Avandia could not be released into the American marketplace without the approval of the Food & Drug Administration. The FDA approved Avandia, and thousands of Americans suffering from diabetes took Avandia. Still do.
And lots of them suffered heart attacks. Still are.
Now, a U.S. Senate Report (read it here, it’s over 300 pages long, prepared by the Senate Finance Committee) has been released that confirms Glaxo Smith Kline knew that diabetes drug Avandia contributed to tens of thousands of heart attacks and didn’t share this bad news with anyone. Not the patients, not the public, not the press.
Glaxo Smith Kline kept its mouth shut and kept right on selling Avandia. Why? Money. In 2006, Glaxo Smith Kline sold over three billion dollars worth of the drug. That’s over $3,000,000,000.00. In one year.
There’s more.
The Senate also points its finger at the FDA. According to the Senate Report, the Food & Drug Administration just pooh-poohed its own scientists when they voiced concerns about Avandia.

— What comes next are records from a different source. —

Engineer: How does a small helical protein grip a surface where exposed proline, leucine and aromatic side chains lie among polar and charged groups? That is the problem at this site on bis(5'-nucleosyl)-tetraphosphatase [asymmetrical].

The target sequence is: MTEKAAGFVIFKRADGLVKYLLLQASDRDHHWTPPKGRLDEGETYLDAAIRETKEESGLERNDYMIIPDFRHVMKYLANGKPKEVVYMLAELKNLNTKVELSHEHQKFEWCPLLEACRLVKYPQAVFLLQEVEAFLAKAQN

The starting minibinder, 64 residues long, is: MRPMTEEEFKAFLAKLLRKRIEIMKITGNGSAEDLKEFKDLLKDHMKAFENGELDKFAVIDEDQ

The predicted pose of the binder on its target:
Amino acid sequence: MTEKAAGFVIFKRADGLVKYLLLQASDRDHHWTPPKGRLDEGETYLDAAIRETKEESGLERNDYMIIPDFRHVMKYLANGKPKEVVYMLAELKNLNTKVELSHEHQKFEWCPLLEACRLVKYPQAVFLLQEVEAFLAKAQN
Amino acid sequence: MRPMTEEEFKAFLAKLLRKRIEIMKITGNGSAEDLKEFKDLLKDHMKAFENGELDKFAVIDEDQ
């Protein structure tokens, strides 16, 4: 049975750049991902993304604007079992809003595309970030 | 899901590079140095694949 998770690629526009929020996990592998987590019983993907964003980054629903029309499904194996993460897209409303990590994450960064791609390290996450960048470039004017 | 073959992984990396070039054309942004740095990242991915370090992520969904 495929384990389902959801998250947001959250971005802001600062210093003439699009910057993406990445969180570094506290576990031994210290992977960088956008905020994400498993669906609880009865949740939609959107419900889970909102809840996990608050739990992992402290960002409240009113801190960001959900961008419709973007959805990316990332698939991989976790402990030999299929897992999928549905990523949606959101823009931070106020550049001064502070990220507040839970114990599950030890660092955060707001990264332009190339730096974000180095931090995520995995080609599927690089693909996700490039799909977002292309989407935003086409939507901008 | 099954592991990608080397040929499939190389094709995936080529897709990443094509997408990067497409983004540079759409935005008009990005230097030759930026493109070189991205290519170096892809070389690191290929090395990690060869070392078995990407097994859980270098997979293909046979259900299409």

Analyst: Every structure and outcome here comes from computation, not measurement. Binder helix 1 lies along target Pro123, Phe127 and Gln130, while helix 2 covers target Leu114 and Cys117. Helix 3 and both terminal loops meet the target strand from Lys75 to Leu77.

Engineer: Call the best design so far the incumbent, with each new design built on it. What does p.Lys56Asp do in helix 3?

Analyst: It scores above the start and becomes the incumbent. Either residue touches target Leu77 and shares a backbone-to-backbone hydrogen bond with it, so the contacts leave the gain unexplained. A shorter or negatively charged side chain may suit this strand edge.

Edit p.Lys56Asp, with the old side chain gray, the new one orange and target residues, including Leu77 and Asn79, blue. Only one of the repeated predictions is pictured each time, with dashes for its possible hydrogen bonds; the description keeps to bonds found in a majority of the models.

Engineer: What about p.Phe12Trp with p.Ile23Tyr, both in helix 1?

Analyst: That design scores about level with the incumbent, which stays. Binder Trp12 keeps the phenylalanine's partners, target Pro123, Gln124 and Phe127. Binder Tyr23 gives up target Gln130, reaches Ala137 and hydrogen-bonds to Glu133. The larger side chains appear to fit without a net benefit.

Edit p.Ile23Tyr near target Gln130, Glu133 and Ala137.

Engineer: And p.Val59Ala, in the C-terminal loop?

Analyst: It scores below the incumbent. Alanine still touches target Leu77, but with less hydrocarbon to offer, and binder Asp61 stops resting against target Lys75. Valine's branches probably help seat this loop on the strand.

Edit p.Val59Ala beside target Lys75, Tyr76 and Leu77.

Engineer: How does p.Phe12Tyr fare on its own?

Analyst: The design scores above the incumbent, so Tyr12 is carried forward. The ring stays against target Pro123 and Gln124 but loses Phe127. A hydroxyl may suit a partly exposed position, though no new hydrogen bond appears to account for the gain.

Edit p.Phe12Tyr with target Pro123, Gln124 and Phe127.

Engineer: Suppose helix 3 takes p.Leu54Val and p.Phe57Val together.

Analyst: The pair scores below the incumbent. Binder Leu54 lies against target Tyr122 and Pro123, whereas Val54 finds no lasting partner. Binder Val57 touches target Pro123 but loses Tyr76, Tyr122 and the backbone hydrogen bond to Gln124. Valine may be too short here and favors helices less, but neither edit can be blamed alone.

In the words of the Senate itself, “…the FDA has been too cozy with drug makers and has been regularly outmaneuvered by companies that have a financial interest in downplaying or under-exploring potential safety risks.”
Every month, 500 heart attacks and 300 instances of heart failure (distinct from a heart attack) are caused by Avandia. Right now. In just our country.

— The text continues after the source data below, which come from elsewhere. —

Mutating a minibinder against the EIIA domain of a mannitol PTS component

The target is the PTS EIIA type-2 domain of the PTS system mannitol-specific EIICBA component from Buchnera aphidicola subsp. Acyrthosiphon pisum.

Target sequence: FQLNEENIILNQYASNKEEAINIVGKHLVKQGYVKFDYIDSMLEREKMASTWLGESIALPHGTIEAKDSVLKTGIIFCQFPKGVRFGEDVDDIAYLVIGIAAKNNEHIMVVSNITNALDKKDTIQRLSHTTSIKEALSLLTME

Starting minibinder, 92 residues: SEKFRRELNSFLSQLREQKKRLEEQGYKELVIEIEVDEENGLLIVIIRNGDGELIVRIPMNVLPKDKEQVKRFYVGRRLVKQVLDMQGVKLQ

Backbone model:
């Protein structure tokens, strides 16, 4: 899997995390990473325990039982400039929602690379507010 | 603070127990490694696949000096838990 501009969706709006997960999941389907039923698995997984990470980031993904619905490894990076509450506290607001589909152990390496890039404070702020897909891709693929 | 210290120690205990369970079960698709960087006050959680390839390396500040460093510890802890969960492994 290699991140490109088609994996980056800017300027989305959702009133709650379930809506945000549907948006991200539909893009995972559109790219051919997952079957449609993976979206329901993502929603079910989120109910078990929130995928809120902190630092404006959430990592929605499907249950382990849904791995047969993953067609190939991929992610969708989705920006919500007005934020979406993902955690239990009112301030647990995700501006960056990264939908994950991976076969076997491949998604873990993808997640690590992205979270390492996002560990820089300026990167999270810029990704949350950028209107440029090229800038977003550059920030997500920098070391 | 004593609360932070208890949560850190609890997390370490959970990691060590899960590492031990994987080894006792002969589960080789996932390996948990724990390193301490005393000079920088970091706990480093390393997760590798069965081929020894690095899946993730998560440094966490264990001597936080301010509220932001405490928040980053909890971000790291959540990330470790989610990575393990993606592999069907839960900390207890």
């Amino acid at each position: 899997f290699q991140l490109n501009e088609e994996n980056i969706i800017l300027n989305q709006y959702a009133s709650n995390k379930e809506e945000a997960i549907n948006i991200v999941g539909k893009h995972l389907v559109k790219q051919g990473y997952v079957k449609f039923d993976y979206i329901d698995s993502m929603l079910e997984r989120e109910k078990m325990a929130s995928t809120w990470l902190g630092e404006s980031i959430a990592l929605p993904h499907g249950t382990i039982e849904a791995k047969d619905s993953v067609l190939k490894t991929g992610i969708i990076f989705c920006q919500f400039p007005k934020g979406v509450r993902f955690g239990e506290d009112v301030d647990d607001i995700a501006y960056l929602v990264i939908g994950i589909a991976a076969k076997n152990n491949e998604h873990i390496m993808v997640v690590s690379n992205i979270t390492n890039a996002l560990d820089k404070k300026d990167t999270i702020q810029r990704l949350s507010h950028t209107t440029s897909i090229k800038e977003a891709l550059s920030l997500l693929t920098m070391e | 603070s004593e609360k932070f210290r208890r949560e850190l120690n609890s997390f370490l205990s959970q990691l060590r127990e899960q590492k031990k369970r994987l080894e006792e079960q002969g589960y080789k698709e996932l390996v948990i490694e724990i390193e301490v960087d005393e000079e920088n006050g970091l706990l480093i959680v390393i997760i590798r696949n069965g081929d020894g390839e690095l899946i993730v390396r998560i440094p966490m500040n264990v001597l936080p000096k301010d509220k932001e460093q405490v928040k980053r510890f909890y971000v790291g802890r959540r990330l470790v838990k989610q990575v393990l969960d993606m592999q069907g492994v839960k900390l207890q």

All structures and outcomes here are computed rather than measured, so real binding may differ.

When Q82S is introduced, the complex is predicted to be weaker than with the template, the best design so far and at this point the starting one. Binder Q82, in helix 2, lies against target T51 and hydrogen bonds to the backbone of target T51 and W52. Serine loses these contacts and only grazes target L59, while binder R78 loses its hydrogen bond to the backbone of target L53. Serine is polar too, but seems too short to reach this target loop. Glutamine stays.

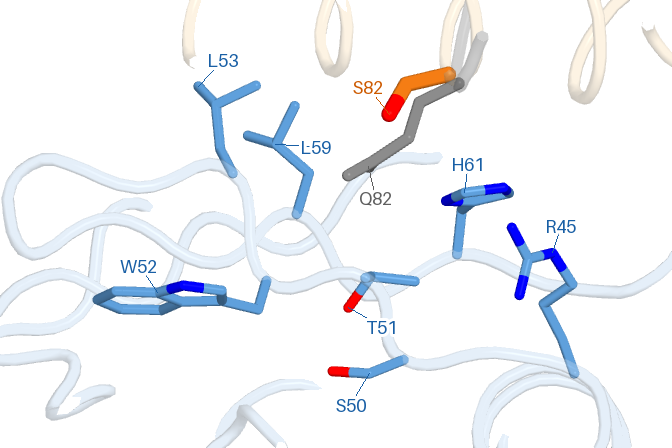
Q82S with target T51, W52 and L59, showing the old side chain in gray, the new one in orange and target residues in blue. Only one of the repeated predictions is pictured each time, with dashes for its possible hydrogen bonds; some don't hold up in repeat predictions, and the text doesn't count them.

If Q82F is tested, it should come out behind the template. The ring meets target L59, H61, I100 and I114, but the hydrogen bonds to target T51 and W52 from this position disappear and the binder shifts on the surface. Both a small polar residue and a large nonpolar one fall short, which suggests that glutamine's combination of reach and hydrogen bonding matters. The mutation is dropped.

Until something is done, diabetics taking Avandia will continue to suffer heart attacks. People are dying and will keep on dying until something is done.
The Senate Report has a tone of outrage, and understandably so. As plaintiff’s attorneys, we see injustice after injustice based upon greed — but this story has reached a new high in lows even for us.
Warning.
Please stop taking Avandia.
Please go see your doctor now, today, if you are a diabetic that has been taking this dangerous drug.